IL App 2nd
Broad Discovery Permitted of Experts Retained by Insurer
The Illinois Appellate Court for the Second District, in an opinion written by Justice Zenoff with Justices Jorgensen and Schostok concurring, applying Illinois law, upheld the trial court’s discovery order directing defendant Allison Rancour to produce documents relating to two controlled expert witnesses retained by her insurer, State Farm Insurance Company (“State Farm”). Ms. Rancour was ordered to furnish information as to her controlled expert witnesses’ previous work for State Farm, State Farm’s in-house counsel, Bruce Farrel Dorn & Associates (“Bruce Farrel & Associates”), as well as Contemnor, Lucas, Olness & Associates, Ltd. (“Lucas Ltd.”)—outside counsel appointed by State Farm to defend Ms. Rancour. The appellate court affirmed on the basis that a party has reasonable control over the documents possessed by its insurer.
Plaintiffs Eric and Christine Grant filed a five-count complaint against Ms. Rancour stemming from a car accident. Ms. Rancour disclosed two controlled expert witnesses, pursuant to Illinois Supreme Court Rule 213(f)(3), Dr. Goldberg and Dr. Musacchio. The Grants served Ms. Rancour with interrogatories seeking, among other things, information regarding the doctors work as controlled experts on behalf of (1) Lucas Ltd.; (2) State Farm, and (3) State Farm’s in-house counsel, Bruce Farrel & Associates.
Lucas Ltd., counsel for Ms. Rancour, responded as to Dr. Goldberg’s work for their firm, but not as to Dr. Goldberg’s work for State Farm or Bruce Farrel & Associates. The Grants subsequently filed a motion to compel written discovery concerning Drs. Goldberg and Musacchio, alleging that Ms. Rancor provided incomplete and deficient answers because she failed to fully disclose information about the doctors’ work as expert witnesses for State Farm outside of what they did for Lucas Ltd.

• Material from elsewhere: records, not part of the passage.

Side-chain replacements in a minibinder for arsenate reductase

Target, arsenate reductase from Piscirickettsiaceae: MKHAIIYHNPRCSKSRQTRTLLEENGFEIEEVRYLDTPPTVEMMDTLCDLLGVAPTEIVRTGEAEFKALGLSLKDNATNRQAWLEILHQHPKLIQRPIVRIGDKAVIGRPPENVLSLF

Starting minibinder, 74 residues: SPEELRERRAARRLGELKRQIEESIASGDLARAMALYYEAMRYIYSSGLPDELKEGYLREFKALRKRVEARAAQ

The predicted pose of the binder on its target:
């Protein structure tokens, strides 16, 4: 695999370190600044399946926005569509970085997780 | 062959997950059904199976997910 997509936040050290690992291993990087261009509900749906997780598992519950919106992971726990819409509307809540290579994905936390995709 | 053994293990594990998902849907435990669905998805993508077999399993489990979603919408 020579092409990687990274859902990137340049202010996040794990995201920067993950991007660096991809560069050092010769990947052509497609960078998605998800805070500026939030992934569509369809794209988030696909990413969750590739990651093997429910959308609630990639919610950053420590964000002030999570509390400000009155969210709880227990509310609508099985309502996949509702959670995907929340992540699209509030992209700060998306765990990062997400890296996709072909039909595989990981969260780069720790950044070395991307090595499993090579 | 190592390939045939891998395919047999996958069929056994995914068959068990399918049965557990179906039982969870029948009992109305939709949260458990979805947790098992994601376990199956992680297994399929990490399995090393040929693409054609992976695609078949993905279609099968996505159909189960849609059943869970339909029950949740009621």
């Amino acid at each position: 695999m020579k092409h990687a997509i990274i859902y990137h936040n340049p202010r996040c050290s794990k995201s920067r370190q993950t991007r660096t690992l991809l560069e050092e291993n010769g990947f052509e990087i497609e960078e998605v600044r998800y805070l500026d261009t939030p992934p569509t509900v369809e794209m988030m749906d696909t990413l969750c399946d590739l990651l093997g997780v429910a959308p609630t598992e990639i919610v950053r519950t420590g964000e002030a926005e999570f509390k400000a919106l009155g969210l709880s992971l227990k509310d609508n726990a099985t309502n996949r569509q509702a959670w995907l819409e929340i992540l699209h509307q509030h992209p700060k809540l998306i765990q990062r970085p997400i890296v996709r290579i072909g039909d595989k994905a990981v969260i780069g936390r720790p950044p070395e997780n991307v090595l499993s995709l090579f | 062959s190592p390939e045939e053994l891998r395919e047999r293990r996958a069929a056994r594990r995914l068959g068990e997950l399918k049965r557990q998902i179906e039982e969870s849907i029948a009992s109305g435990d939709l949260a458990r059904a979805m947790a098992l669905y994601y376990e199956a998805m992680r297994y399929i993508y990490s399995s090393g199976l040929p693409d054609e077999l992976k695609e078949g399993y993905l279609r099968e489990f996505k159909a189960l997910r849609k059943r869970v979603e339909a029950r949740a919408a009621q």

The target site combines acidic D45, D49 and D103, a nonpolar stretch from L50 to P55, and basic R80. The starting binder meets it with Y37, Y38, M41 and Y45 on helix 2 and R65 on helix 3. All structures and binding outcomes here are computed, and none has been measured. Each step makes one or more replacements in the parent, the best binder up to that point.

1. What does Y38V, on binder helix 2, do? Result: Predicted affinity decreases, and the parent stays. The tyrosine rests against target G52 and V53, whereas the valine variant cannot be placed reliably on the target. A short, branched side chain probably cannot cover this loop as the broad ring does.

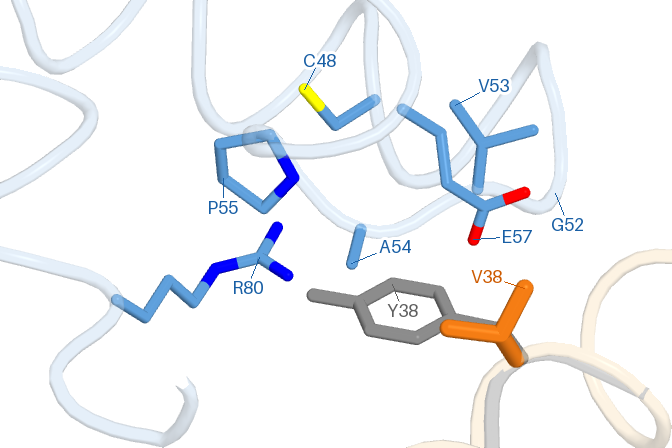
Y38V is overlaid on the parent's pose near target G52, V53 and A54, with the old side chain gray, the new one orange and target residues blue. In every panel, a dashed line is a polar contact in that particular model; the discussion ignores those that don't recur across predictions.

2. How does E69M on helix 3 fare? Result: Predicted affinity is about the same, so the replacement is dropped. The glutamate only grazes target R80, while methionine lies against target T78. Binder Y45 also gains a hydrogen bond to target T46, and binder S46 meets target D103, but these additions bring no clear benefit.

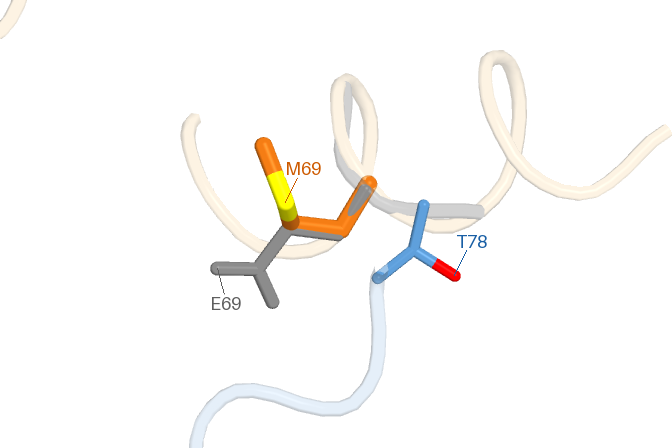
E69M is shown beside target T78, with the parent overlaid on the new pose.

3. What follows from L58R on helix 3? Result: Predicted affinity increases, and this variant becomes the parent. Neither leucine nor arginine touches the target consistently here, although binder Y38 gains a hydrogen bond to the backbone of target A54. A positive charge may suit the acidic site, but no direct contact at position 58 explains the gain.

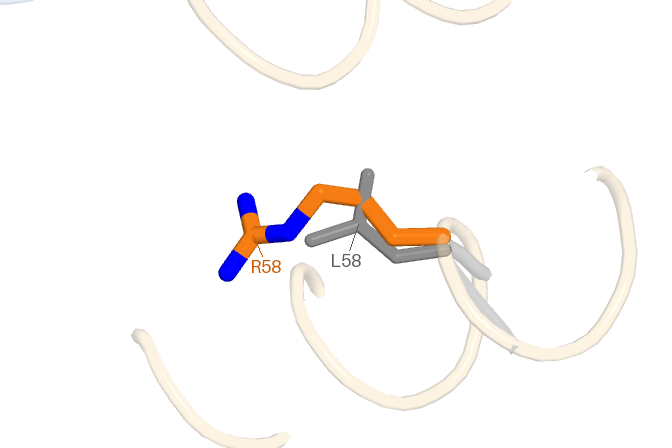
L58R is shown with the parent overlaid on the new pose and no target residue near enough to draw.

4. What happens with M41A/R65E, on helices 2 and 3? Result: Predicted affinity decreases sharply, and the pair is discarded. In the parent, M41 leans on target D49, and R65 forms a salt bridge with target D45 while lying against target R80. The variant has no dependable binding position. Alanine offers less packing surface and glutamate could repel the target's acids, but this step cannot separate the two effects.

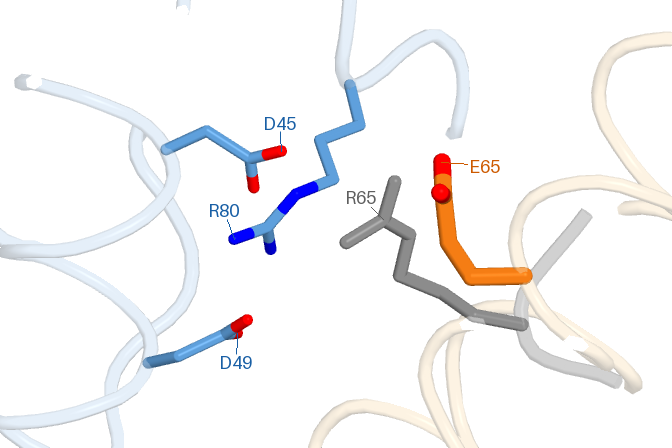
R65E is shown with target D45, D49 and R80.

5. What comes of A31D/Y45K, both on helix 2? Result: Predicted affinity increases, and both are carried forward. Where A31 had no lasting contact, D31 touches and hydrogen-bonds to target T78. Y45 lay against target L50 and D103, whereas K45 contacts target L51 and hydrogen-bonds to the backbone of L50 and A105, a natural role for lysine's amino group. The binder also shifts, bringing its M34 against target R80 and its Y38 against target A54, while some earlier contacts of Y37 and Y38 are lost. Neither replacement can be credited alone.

At the hearing on the motion to compel discovery, Lucas Ltd. argued that it could not provide the requested discovery because it was State Farm’s outside counsel and had no control over State Farm or Bruce Farrel & Associates. However, in a written order the trial court specified that “[d]efendant, her attorneys and insurer shall fully respond to interrogatory and production requests” regarding the legal and consulting work performed by Drs. Goldberg and Musacchio for Lucas [Ltd.], State Farm, and Bruce Farrel [& Associates] between 2016 and 2019, along with disclosures of the compensation received for such work. The trial court noted that “[i]t is not necessary to separately subpoena State Farm (or Bruce Farrell [sic] Firm, provided said firm members are employees of State Farm).”
Ms. Rancour refused to provide the requested information related to State Farm and Bruce Farrel & Associates, repeating her previous objections, stressing that Lucas Ltd. is “neither an employee of nor in-house counsel for State Farm, that State Farm and Bruce Farrel [& Associates] were nonparties, and that the proper procedure to procure documents from nonparties was through a subpoena.”
The Grants filed a motion for sanctions, alleging that Ms. Rancour willfully refused to comply with and deliberately ignored the trial court’s order. Ultimately, the trial court found Lucas Ltd. in contempt of court and ordered that it pay a fine of $25 per day for failing to comply with its orders.
Lucas Ltd. appealed, making three arguments: “(1) the trial court had no personal jurisdiction over State Farm or Bruce Farrel [& Associates], and thus its order compelling the production of documents from those entities was void; (2) even if the discovery order was not void, the court abused its discretion in granting the motions to compel, and defendant complied in good faith with all discovery requirements under Illinois Supreme Court Rule 201 (eff. July 1, 2014); and (3) Lucas [Ltd.]’s noncompliance with the discovery order was based on a good-faith effort to secure an interpretation of an issue that would serve defendant and the court, and, therefore, the contempt finding should not stand.”
The appellate court noted that “[d]iscovery is intended to be a cooperative undertaking by counsel and the parties” –it should facilitate comity between parties. While acknowledging that discovery is not a “free for all,” the appellate court held that the Grants are entitled to information that will allow for a reasonable cross examination as to potential biases of expert witnesses. Ms. Rancour failed to take any action whatsoever to comply with the court’s order. Thus, the appellate court affirmed the trial court’s order requiring Ms. Rancour, her attorneys, and State Farm, to fully respond to the interrogatory and production requests. Grant v. Rancour, 2020 IL App (2d) 190802 (June 12, 2020).